The word "ones" occurs in some of the lines below; copy each of those lines.

■ Exercise material
%%

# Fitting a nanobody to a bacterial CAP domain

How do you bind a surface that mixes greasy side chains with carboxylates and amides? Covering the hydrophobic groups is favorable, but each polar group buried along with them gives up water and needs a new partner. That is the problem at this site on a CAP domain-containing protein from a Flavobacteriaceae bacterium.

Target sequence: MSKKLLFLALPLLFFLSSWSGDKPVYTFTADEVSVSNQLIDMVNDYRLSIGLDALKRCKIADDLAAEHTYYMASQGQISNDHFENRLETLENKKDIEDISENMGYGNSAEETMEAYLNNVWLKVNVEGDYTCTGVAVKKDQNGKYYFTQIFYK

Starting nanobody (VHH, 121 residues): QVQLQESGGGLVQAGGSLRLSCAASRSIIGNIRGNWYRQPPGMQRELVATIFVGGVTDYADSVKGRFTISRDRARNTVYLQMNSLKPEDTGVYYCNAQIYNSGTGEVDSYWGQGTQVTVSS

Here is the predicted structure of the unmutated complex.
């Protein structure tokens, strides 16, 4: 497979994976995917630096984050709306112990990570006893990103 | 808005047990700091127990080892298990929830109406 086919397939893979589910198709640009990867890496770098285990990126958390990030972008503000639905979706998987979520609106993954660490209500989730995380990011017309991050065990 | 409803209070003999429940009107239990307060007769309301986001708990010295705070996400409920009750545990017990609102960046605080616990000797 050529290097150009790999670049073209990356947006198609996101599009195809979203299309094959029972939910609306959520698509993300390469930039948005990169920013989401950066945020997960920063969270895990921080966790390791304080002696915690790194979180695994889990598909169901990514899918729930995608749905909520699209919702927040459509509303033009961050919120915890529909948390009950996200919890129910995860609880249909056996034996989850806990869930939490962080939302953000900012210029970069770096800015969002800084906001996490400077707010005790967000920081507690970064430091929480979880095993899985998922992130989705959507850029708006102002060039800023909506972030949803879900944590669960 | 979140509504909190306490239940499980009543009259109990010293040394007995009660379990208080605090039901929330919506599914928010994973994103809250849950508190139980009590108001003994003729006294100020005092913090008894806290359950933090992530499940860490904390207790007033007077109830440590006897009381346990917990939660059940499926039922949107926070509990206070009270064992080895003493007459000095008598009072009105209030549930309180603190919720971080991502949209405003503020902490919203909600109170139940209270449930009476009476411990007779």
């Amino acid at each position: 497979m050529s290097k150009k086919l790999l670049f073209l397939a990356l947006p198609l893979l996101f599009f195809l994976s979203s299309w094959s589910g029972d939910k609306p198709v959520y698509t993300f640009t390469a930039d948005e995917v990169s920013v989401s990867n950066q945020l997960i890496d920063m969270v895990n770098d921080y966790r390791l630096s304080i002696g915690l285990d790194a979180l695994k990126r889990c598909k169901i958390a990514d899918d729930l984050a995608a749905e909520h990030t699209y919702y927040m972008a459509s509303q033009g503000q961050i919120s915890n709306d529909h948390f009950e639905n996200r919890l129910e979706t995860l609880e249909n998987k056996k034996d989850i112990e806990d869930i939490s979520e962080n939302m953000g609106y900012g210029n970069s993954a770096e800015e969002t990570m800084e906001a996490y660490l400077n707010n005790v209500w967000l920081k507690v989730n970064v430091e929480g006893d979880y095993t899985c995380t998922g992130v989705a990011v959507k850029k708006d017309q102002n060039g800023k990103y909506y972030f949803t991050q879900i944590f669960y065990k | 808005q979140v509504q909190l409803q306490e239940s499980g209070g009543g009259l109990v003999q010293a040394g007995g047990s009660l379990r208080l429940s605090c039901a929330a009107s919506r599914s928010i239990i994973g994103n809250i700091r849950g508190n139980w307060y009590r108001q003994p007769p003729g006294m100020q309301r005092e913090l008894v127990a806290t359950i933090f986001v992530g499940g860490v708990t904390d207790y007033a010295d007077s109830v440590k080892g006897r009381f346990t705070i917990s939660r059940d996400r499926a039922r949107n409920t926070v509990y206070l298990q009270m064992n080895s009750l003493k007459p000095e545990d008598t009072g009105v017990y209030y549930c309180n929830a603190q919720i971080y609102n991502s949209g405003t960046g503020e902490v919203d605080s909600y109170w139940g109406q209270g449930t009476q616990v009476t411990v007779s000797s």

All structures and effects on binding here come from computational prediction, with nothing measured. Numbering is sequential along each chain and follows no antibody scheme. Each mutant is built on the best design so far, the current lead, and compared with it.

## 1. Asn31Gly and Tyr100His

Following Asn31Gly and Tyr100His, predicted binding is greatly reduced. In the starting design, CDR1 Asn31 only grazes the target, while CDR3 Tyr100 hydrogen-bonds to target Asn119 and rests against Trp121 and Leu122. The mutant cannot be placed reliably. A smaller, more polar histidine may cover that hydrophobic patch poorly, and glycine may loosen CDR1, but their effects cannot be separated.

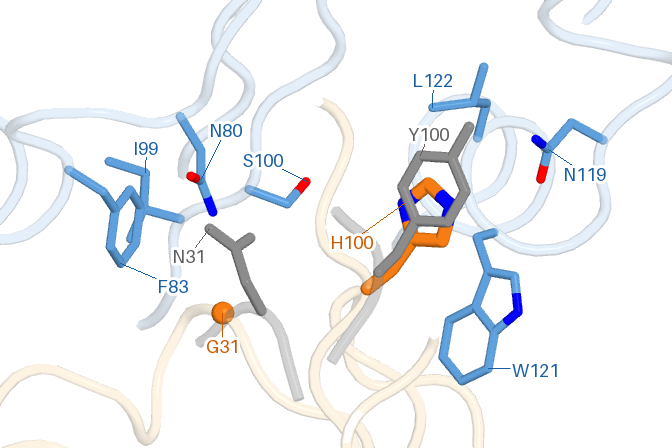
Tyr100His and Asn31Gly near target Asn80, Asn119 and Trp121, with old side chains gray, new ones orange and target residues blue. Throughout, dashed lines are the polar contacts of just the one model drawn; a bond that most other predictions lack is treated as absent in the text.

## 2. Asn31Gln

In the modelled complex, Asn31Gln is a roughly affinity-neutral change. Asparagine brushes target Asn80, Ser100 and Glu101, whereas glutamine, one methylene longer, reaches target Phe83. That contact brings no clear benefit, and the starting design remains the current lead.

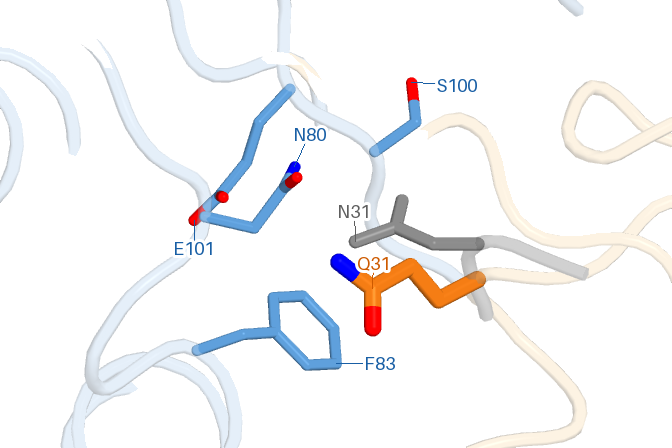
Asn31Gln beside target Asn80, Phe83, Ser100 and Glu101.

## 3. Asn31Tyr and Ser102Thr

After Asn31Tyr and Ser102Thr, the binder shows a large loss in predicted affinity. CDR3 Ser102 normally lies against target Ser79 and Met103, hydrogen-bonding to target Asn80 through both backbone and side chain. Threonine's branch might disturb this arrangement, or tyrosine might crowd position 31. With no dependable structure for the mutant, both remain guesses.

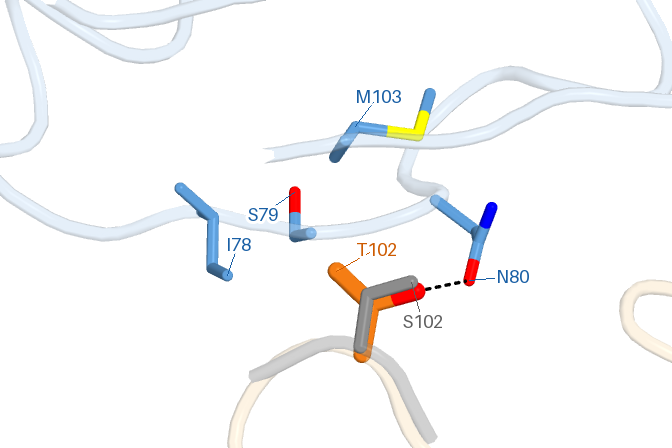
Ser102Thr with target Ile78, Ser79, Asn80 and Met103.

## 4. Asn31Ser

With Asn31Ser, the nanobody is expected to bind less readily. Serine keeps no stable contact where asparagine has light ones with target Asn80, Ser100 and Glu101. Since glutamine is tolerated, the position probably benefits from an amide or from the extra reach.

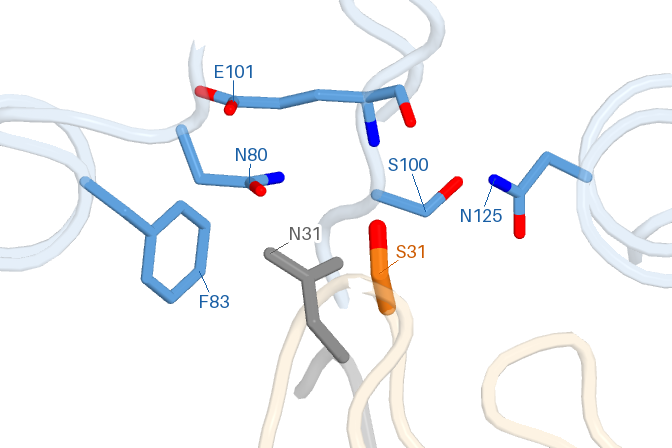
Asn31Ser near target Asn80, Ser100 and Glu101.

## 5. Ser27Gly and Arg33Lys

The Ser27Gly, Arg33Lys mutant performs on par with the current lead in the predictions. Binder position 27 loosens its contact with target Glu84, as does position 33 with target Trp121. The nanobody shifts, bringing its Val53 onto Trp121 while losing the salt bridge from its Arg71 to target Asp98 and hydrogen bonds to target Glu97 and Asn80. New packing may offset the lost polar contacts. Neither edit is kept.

%%

■ Task response
Tyr100His and Asn31Gly near target Asn80, Asn119 and Trp121, with old side chains gray, new ones orange and target residues blue. Throughout, dashed lines are the polar contacts of just the one model drawn; a bond that most other predictions lack is treated as absent in the text.
With Asn31Ser, the nanobody is expected to bind less readily. Serine keeps no stable contact where asparagine has light ones with target Asn80, Ser100 and Glu101. Since glutamine is tolerated, the position probably benefits from an amide or from the extra reach.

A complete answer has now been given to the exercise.